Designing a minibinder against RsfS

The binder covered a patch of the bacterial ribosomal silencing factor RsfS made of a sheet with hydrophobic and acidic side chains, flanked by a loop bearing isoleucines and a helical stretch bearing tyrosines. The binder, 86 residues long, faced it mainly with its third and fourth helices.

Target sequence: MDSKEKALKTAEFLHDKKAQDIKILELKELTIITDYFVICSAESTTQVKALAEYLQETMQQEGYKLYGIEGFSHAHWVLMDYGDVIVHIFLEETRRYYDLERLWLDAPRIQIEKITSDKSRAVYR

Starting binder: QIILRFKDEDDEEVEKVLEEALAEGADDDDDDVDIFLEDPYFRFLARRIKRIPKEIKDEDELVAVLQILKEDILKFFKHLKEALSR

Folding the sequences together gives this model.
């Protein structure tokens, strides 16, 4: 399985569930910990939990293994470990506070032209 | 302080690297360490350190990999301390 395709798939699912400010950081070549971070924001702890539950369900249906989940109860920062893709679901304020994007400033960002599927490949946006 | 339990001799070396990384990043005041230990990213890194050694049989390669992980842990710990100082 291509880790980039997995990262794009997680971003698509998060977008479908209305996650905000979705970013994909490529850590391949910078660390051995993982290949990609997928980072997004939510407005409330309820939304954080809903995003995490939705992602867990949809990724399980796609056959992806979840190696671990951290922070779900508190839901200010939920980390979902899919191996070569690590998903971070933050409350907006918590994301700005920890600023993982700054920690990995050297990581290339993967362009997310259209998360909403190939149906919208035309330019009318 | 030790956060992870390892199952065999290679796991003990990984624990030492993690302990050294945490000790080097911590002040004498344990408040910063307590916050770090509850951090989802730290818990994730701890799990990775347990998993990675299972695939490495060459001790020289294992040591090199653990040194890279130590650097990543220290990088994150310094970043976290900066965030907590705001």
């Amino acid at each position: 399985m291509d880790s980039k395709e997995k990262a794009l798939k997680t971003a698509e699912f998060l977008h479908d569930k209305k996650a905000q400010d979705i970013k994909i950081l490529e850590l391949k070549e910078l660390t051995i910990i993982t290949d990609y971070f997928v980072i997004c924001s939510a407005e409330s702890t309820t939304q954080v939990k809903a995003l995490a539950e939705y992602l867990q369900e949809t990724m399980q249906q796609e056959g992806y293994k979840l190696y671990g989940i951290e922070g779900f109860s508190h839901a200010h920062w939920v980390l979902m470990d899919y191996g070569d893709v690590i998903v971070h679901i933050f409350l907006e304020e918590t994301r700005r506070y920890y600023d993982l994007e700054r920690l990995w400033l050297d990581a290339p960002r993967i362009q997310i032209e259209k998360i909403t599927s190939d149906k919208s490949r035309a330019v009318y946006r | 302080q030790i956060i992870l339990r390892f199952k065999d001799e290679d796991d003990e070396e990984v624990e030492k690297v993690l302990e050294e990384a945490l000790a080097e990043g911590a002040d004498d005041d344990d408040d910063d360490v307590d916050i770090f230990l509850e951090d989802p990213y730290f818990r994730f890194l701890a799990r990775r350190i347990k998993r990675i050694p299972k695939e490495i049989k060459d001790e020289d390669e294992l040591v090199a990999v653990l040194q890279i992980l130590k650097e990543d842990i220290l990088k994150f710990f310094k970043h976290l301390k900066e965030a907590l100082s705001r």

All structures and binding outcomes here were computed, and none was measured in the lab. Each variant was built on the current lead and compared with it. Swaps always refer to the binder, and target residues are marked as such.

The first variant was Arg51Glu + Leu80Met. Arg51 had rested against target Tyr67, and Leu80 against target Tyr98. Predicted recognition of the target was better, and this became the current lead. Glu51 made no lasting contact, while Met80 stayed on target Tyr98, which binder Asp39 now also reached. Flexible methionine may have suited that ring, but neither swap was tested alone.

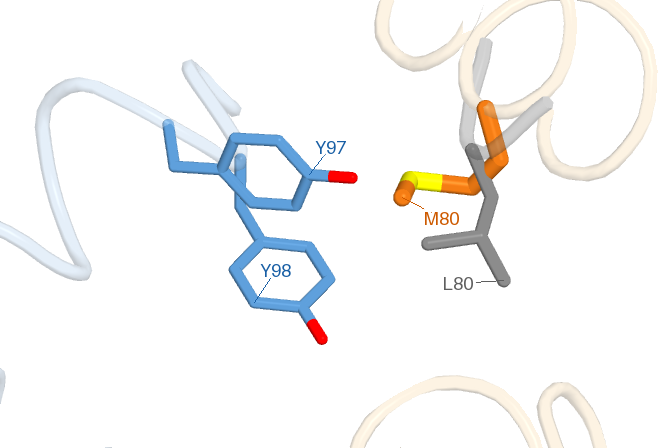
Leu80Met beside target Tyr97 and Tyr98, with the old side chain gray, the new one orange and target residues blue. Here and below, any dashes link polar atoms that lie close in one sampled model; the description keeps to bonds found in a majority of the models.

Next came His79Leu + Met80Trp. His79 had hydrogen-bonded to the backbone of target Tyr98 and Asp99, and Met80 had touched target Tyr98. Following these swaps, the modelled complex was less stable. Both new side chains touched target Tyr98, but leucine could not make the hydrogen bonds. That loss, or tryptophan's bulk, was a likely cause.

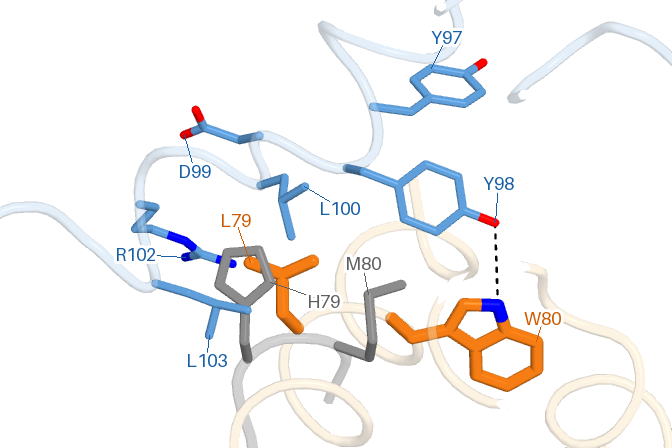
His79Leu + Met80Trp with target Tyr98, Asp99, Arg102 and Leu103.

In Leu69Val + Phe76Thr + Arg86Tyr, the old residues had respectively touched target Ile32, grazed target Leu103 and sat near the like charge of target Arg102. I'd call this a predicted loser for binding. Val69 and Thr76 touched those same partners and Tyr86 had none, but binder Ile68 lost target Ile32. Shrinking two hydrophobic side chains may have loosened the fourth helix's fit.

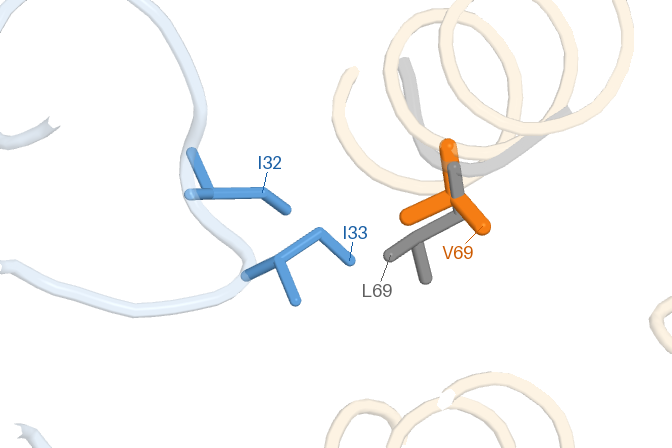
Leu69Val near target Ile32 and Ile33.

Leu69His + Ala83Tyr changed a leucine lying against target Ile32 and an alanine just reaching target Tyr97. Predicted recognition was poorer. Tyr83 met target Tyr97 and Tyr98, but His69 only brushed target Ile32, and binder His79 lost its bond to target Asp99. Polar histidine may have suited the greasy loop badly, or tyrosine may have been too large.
————
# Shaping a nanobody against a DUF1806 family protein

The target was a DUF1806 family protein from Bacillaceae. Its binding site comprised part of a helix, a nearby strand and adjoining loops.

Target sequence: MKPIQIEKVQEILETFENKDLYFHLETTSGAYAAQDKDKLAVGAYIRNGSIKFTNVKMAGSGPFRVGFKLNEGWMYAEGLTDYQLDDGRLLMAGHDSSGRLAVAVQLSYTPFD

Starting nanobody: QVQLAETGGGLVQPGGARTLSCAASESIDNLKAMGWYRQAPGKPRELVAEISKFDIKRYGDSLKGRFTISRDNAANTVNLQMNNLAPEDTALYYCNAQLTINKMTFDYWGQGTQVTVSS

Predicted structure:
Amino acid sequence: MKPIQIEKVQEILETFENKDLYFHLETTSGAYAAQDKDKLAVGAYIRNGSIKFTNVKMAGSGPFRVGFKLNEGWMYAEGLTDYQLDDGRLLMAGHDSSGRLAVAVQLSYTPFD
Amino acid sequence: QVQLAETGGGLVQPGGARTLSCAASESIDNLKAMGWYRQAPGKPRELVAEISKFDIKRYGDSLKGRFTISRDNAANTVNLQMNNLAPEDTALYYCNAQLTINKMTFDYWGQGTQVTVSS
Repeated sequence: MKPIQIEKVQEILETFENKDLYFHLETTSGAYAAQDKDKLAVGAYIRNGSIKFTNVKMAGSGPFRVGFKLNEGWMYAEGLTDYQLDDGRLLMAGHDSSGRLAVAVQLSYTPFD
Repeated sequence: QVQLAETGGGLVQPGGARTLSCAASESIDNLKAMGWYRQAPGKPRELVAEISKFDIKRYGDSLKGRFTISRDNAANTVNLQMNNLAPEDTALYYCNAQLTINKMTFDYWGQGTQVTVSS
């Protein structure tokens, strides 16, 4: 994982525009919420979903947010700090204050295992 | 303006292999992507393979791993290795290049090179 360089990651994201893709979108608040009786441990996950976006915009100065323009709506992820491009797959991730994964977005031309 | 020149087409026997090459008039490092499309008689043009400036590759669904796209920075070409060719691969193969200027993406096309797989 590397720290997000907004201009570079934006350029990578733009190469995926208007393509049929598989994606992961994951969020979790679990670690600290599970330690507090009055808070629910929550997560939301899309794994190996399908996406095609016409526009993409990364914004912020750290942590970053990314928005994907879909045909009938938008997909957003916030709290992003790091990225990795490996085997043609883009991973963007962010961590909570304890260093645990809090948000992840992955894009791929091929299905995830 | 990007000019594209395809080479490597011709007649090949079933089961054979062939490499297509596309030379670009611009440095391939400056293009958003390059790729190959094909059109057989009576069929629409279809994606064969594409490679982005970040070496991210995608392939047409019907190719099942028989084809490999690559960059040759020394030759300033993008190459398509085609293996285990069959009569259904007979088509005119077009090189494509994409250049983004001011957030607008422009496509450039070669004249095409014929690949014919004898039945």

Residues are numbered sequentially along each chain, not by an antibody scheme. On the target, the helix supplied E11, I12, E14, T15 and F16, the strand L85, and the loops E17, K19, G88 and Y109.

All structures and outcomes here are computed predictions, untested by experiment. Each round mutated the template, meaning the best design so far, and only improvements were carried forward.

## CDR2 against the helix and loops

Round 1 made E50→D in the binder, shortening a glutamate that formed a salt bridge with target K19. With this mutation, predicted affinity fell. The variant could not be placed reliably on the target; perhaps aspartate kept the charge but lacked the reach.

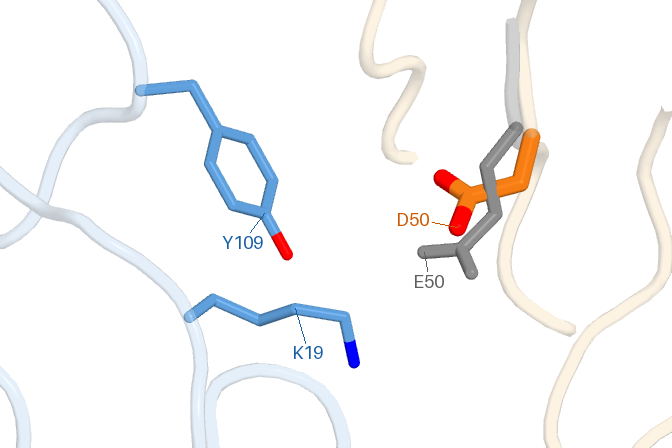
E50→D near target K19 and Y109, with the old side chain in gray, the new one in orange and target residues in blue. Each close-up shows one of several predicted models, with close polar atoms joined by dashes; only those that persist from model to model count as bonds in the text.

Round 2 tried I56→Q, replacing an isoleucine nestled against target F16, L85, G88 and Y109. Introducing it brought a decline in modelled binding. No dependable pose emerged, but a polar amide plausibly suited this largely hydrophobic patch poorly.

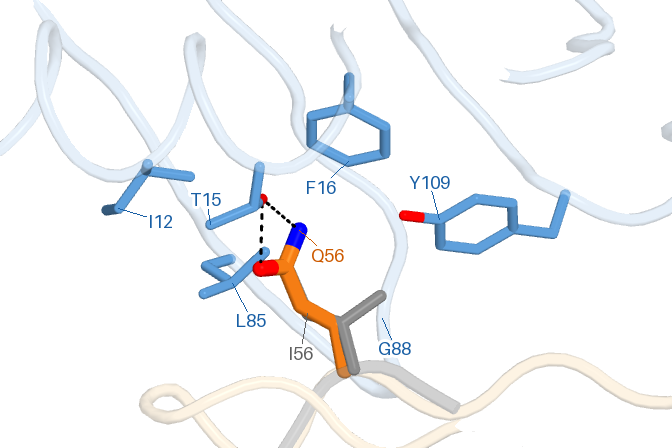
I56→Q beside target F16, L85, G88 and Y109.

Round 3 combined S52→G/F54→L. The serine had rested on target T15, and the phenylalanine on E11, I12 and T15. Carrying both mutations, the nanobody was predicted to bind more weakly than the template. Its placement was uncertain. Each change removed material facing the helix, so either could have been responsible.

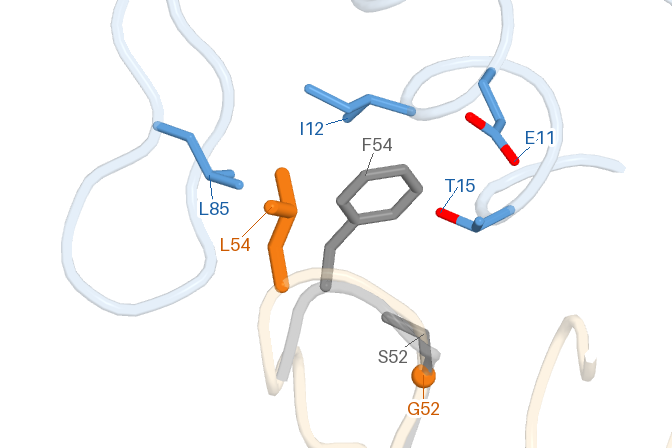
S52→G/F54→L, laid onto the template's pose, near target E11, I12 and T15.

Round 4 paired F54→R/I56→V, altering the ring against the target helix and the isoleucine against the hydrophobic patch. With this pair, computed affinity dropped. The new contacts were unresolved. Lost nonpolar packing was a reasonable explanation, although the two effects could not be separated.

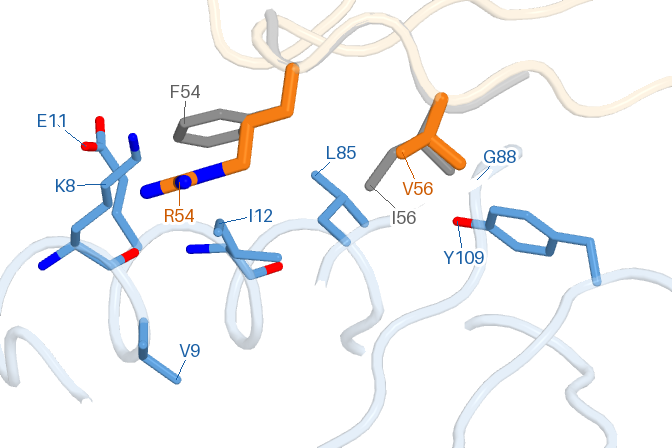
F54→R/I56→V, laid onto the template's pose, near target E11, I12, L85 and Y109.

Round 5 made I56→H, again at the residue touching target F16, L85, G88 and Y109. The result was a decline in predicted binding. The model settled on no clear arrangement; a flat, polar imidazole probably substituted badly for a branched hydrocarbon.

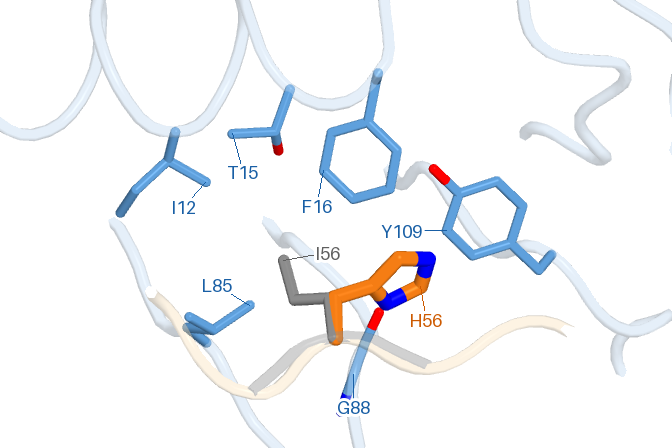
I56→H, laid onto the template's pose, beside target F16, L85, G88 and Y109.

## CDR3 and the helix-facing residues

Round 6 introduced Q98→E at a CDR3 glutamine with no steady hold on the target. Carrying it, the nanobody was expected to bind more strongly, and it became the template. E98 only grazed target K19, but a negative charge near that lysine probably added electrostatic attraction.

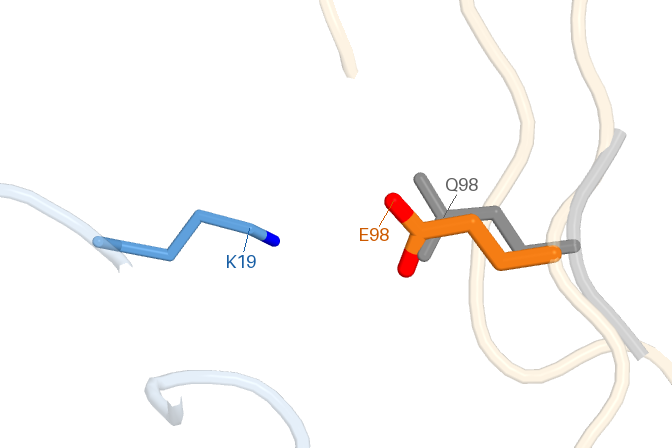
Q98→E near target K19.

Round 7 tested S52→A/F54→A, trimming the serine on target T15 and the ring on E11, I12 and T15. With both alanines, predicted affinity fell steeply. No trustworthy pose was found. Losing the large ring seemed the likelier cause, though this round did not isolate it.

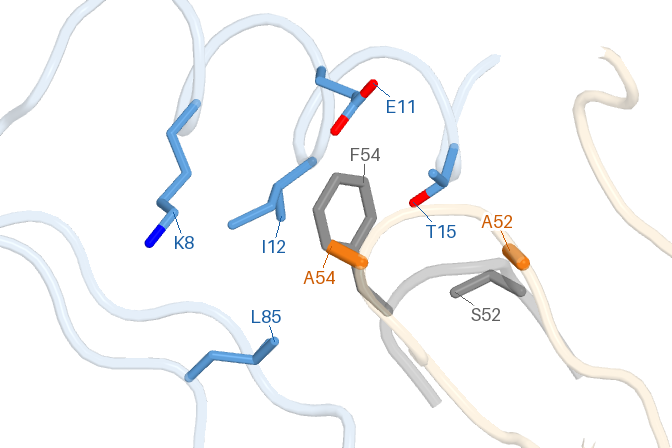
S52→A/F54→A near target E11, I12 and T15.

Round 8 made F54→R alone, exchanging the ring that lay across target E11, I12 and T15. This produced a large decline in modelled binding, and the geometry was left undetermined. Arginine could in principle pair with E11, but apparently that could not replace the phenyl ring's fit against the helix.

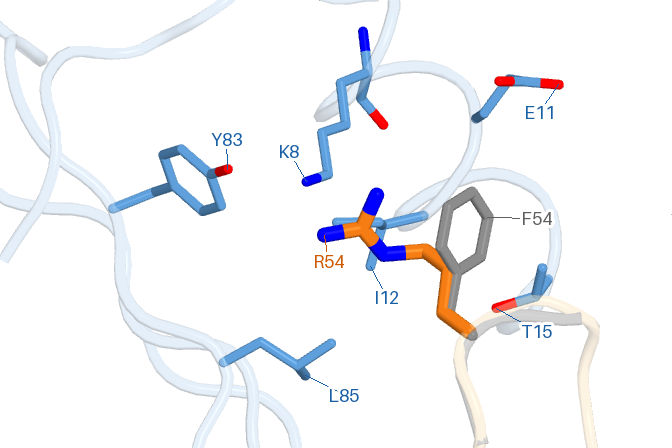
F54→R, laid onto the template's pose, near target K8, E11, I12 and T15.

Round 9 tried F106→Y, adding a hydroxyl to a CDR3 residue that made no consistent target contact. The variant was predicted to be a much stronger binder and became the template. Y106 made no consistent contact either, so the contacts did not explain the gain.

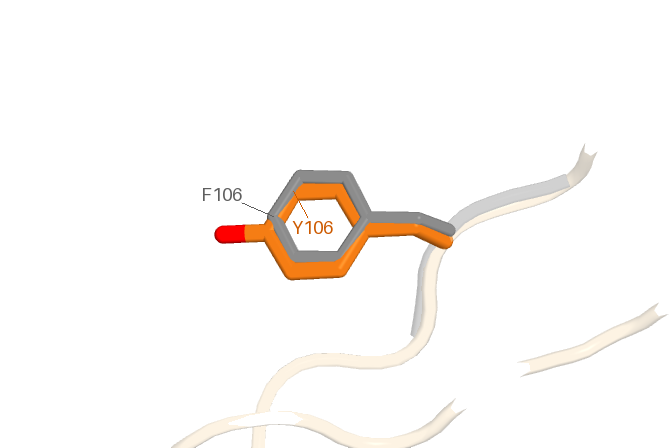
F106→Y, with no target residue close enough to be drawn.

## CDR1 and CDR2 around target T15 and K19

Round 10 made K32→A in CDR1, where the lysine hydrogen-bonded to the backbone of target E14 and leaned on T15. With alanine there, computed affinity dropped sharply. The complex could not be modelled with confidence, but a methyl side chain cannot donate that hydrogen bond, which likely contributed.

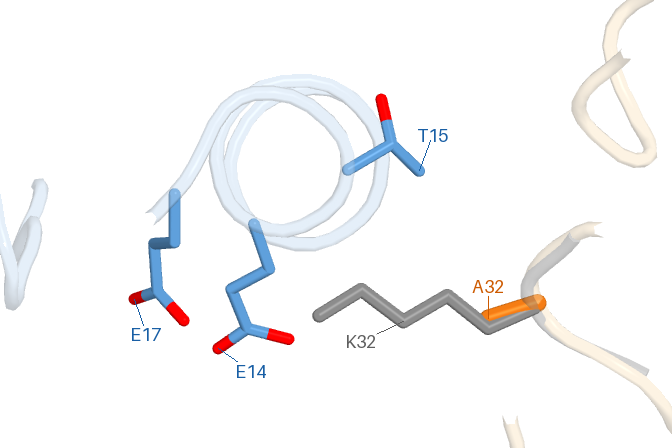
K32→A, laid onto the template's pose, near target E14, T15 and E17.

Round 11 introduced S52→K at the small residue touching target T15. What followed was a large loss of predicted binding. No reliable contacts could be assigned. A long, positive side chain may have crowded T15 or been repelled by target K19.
————
_ACTIVITY_
Retype the lines above exactly as they appear, from the line containing "All structures and outcomes" through the line containing "Round 3 combined", and leave out any pictures.

_SOLUTION TO THIS EXERCISE_
All structures and outcomes here are computed predictions, untested by experiment. Each round mutated the template, meaning the best design so far, and only improvements were carried forward.

## CDR2 against the helix and loops

Round 1 made E50→D in the binder, shortening a glutamate that formed a salt bridge with target K19. With this mutation, predicted affinity fell. The variant could not be placed reliably on the target; perhaps aspartate kept the charge but lacked the reach.

E50→D near target K19 and Y109, with the old side chain in gray, the new one in orange and target residues in blue. Each close-up shows one of several predicted models, with close polar atoms joined by dashes; only those that persist from model to model count as bonds in the text.

Round 2 tried I56→Q, replacing an isoleucine nestled against target F16, L85, G88 and Y109. Introducing it brought a decline in modelled binding. No dependable pose emerged, but a polar amide plausibly suited this largely hydrophobic patch poorly.

I56→Q beside target F16, L85, G88 and Y109.

Round 3 combined S52→G/F54→L. The serine had rested on target T15, and the phenylalanine on E11, I12 and T15. Carrying both mutations, the nanobody was predicted to bind more weakly than the template. Its placement was uncertain. Each change removed material facing the helix, so either could have been responsible.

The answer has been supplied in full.